● WHAT THE EXERCISE ASKS
Below are records; quote them exactly from the first line through the line that contains "Co-folded model of".

● Data extracted from a collection
= = = = =

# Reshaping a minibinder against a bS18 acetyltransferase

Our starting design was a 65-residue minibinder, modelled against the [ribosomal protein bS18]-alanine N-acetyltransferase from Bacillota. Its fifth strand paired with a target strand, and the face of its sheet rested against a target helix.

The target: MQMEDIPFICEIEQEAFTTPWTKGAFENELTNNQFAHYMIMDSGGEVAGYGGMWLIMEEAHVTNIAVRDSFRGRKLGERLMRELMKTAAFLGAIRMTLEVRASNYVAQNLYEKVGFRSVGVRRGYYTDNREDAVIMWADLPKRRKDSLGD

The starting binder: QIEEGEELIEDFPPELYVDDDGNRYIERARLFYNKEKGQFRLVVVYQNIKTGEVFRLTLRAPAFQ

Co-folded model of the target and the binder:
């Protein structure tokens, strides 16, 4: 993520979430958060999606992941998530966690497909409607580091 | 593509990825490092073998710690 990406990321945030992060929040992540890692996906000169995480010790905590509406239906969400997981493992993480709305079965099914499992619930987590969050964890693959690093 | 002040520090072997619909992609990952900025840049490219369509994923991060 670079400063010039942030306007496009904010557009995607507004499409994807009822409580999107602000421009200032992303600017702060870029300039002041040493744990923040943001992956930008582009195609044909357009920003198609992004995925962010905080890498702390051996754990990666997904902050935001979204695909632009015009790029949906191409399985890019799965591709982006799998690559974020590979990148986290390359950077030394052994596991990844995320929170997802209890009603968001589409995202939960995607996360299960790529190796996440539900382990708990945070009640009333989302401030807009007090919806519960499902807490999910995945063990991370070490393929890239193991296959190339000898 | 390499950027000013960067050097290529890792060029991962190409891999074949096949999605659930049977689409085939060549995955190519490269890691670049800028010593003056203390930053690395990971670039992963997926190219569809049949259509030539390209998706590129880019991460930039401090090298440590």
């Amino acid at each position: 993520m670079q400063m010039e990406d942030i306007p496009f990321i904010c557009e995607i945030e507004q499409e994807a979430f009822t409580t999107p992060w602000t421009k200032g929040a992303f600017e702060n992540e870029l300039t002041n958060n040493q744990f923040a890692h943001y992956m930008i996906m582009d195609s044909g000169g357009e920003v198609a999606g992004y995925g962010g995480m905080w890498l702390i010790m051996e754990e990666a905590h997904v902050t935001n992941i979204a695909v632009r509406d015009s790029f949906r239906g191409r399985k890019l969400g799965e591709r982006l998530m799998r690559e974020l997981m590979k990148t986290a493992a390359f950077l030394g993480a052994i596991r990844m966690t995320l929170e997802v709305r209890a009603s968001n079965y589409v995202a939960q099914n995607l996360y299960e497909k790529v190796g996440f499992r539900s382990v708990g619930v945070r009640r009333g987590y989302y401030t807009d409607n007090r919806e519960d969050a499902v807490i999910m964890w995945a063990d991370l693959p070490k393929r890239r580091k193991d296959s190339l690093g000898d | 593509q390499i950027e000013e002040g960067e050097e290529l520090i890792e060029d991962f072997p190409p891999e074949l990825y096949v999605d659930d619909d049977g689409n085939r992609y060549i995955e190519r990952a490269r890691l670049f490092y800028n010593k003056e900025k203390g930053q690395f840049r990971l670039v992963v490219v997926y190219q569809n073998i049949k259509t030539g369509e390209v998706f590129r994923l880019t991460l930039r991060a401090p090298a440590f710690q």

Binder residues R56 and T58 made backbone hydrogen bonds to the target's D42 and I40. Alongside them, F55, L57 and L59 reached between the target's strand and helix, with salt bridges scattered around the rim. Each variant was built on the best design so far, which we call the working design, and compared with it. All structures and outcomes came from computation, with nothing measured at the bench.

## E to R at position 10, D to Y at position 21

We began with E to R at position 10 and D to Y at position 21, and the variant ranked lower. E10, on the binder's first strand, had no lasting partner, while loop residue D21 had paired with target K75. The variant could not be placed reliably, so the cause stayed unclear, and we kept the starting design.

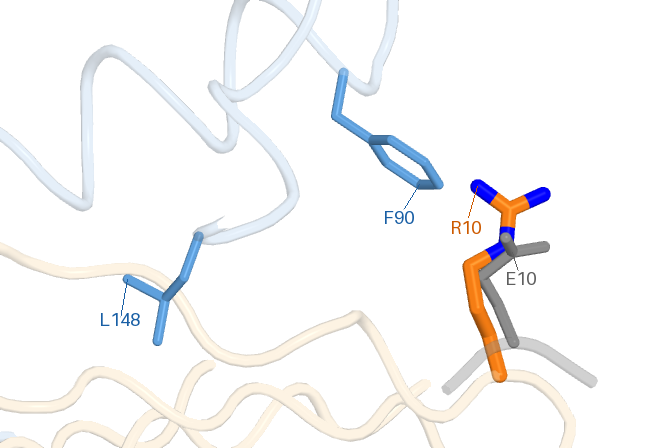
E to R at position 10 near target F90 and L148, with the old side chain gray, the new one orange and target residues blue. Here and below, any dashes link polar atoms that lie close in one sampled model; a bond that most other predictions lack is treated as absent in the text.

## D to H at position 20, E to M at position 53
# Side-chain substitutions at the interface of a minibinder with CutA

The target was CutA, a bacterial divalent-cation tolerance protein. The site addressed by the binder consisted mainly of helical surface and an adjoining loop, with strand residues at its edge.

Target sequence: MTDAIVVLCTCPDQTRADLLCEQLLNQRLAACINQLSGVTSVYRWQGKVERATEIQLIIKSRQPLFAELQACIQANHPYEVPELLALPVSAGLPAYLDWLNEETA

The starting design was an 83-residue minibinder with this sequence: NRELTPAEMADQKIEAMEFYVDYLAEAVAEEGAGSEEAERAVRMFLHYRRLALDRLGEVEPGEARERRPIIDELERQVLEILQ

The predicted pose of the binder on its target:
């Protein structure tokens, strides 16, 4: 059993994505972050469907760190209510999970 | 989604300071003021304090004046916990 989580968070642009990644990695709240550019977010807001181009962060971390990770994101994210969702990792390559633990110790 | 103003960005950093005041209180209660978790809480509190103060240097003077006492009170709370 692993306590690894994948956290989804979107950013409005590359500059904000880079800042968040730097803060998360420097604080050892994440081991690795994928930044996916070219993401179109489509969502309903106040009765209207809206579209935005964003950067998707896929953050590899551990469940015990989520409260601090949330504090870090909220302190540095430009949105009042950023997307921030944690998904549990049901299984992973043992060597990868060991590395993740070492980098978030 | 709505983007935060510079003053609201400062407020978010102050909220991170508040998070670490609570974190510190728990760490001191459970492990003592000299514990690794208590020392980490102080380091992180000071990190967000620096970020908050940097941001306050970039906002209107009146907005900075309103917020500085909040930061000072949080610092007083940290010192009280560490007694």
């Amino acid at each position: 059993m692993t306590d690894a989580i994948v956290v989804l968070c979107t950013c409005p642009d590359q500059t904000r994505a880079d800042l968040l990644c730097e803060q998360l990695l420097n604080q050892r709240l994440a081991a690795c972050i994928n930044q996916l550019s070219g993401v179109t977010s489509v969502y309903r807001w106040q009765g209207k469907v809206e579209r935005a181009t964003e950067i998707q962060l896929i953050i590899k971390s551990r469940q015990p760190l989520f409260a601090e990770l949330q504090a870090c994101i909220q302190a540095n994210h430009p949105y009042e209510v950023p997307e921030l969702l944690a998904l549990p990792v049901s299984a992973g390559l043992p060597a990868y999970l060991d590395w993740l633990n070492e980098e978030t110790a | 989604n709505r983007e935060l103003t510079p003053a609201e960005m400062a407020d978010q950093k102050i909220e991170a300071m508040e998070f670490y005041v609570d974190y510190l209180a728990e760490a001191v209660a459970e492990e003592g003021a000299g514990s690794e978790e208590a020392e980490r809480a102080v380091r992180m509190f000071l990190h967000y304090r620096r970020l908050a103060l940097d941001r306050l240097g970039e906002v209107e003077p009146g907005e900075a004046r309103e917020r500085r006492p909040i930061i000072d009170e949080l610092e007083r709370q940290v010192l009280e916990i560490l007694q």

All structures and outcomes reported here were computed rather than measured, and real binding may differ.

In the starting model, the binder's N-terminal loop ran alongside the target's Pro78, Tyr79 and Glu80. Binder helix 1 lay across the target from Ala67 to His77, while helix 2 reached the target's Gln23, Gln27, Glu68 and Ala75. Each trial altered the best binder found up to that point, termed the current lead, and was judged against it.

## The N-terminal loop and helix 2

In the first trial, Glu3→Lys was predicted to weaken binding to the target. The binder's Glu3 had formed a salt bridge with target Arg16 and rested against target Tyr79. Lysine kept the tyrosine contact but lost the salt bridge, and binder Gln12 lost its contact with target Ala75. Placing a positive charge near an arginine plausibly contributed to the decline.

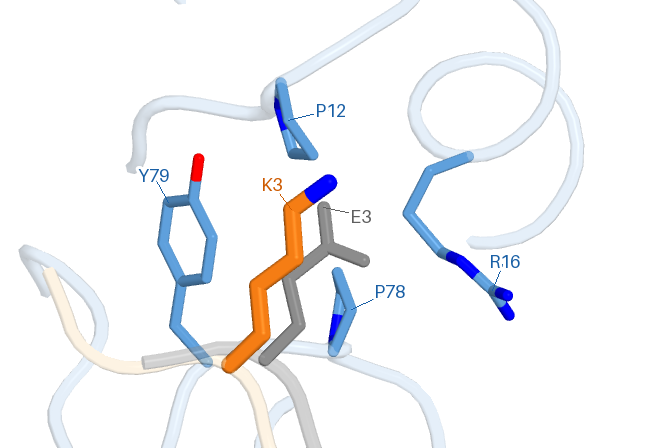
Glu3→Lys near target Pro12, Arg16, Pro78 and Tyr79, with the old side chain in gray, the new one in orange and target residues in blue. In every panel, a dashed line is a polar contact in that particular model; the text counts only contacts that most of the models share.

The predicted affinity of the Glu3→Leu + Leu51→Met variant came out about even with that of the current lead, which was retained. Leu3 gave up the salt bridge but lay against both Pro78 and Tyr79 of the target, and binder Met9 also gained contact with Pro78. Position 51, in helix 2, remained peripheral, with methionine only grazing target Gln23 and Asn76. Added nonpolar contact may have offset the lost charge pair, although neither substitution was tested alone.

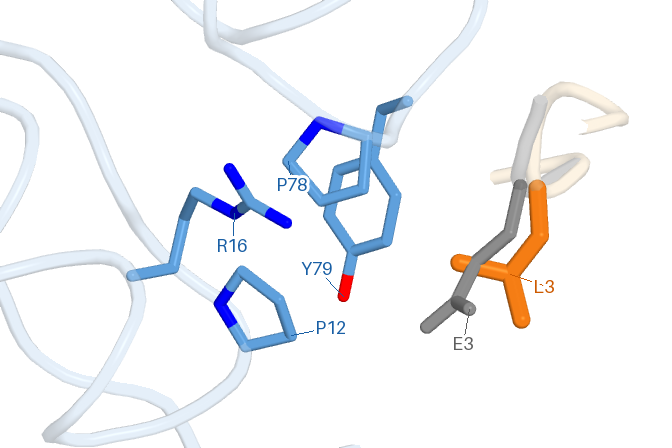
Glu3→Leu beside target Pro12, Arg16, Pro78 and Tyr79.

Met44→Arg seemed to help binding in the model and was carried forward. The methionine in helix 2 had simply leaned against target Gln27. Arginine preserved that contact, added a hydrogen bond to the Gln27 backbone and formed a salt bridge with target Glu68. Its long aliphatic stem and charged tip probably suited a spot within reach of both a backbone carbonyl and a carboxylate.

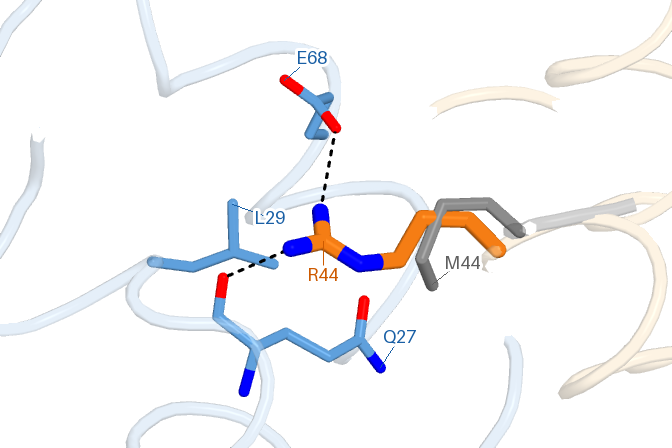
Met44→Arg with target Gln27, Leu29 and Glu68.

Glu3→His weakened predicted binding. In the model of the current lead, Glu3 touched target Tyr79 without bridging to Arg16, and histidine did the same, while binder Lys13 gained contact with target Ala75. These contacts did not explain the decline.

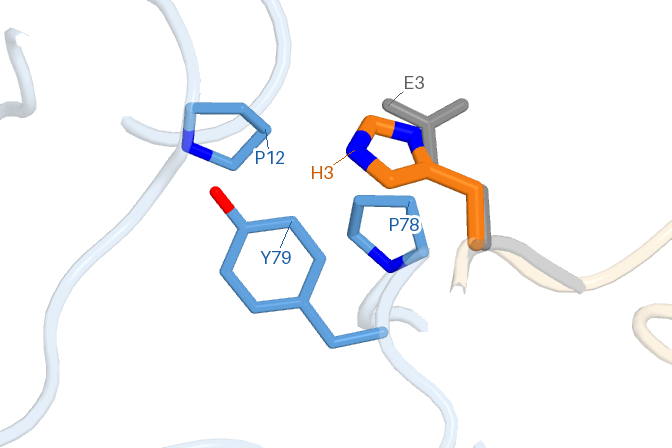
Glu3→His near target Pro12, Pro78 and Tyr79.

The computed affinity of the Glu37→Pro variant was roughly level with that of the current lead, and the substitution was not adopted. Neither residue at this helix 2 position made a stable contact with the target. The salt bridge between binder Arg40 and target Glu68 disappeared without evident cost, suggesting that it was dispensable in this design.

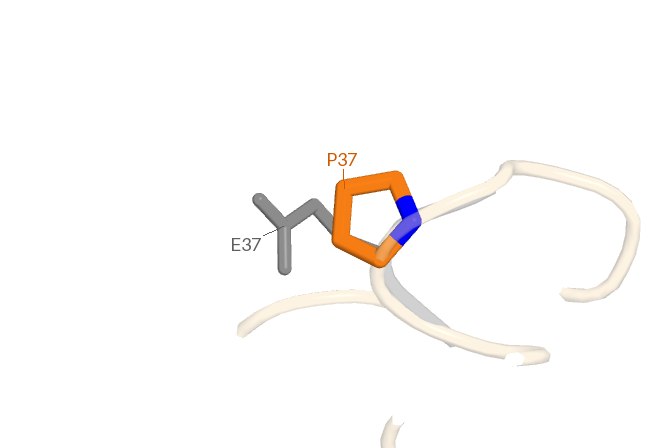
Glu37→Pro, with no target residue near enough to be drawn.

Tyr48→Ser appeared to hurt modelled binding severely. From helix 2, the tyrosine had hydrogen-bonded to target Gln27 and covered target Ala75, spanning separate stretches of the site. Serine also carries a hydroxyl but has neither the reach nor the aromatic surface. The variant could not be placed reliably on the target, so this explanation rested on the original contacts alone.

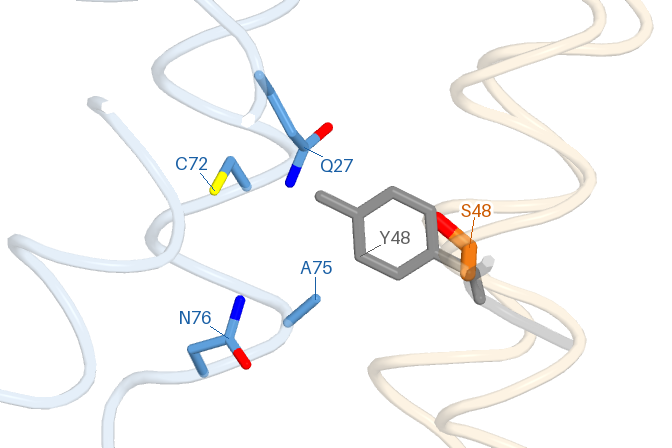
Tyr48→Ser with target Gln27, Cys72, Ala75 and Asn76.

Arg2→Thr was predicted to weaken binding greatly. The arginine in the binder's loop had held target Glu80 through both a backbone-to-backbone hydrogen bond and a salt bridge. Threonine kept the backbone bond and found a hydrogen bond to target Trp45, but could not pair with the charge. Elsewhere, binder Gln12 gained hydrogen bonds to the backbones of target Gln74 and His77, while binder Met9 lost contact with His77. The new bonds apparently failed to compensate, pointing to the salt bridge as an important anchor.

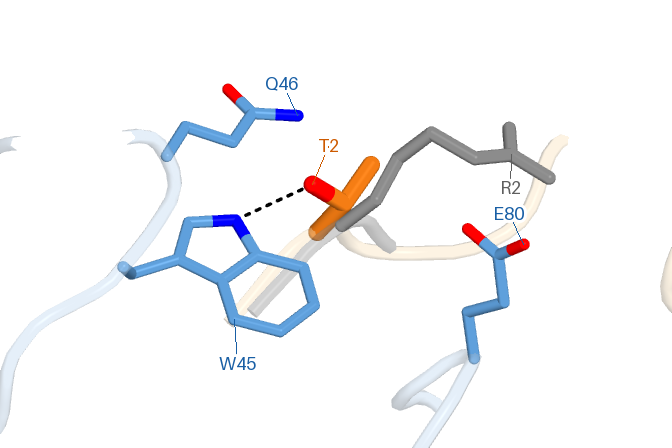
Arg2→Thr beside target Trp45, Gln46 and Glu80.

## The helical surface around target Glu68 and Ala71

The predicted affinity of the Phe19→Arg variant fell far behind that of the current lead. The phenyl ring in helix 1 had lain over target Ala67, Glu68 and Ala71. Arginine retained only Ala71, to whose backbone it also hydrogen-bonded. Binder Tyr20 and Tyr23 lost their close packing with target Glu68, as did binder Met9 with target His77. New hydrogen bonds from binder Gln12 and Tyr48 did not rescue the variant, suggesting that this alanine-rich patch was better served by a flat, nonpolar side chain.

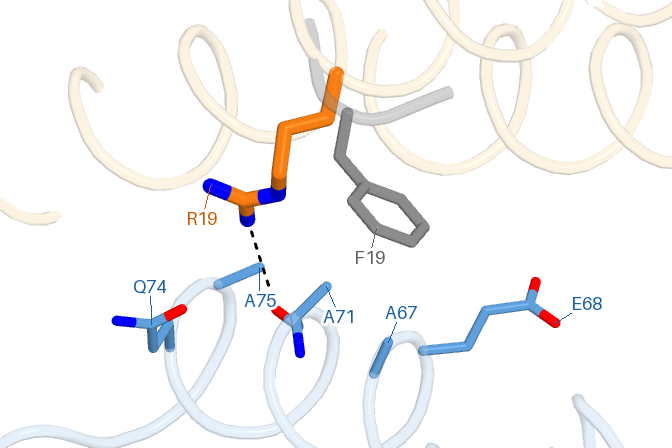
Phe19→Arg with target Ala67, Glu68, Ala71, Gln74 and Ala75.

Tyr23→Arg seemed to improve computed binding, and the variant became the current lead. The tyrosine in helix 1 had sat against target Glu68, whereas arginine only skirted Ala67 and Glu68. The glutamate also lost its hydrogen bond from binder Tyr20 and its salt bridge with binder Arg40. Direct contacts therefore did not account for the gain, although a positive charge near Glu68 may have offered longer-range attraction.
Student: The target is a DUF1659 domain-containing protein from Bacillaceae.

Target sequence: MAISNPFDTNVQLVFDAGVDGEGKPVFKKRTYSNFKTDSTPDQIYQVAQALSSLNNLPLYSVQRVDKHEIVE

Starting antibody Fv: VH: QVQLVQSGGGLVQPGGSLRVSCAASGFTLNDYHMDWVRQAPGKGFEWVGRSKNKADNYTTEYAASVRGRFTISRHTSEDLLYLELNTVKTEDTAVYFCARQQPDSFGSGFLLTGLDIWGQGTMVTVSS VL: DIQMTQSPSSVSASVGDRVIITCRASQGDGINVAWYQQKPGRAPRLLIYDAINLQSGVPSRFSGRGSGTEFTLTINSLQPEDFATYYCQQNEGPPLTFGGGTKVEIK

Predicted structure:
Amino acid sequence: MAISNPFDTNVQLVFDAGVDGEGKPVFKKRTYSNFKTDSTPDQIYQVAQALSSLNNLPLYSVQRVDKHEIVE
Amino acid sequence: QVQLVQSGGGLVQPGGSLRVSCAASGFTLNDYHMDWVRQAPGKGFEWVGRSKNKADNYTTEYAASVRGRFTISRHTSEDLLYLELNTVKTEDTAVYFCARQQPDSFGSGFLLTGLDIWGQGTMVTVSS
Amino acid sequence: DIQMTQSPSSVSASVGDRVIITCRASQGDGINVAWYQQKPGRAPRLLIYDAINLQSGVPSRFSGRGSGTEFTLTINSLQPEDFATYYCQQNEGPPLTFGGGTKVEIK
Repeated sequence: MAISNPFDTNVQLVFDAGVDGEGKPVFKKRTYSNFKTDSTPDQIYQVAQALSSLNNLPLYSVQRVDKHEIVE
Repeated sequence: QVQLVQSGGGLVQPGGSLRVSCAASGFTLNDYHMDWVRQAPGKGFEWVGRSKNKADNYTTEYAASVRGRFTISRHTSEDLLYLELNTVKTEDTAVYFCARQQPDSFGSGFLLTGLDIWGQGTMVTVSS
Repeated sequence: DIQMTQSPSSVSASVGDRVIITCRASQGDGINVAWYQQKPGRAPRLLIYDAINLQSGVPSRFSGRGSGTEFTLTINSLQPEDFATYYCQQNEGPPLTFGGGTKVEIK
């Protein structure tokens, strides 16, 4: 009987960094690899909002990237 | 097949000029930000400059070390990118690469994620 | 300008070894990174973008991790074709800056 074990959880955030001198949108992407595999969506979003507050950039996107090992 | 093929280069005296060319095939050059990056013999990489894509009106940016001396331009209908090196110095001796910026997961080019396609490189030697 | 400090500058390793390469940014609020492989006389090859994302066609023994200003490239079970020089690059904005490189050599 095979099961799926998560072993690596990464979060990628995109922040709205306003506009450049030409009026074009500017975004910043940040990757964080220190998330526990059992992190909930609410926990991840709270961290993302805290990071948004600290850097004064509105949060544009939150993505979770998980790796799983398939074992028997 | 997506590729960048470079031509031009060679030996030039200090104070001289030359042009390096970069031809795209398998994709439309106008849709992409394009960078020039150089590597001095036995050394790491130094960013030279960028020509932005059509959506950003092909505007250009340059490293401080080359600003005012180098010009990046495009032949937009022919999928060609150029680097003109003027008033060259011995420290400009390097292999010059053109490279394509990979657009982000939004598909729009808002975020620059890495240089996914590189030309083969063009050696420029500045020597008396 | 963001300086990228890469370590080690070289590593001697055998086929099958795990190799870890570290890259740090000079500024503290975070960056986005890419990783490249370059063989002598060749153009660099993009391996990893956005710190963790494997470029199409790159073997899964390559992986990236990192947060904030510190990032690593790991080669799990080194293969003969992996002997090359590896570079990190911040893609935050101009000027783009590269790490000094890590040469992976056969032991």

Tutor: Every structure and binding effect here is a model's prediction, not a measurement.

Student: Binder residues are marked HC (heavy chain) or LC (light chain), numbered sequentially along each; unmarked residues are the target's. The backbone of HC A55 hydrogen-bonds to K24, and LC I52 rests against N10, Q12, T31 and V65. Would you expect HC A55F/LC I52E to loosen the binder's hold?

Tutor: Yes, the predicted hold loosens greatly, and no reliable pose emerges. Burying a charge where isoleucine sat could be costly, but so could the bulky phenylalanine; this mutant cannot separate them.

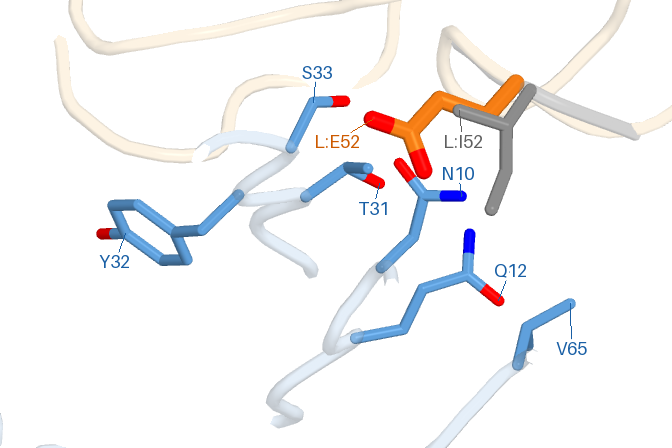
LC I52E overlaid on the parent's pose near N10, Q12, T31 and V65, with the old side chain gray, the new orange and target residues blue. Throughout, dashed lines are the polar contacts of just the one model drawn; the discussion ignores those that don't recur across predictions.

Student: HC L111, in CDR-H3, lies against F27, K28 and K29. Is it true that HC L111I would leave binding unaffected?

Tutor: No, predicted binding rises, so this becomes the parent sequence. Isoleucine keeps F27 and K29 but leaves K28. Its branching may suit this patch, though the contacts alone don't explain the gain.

= = = = =

● SOLVED PROBLEM
# Reshaping a minibinder against a bS18 acetyltransferase

Our starting design was a 65-residue minibinder, modelled against the [ribosomal protein bS18]-alanine N-acetyltransferase from Bacillota. Its fifth strand paired with a target strand, and the face of its sheet rested against a target helix.

The target: MQMEDIPFICEIEQEAFTTPWTKGAFENELTNNQFAHYMIMDSGGEVAGYGGMWLIMEEAHVTNIAVRDSFRGRKLGERLMRELMKTAAFLGAIRMTLEVRASNYVAQNLYEKVGFRSVGVRRGYYTDNREDAVIMWADLPKRRKDSLGD

The starting binder: QIEEGEELIEDFPPELYVDDDGNRYIERARLFYNKEKGQFRLVVVYQNIKTGEVFRLTLRAPAFQ

Co-folded model of the target and the binder:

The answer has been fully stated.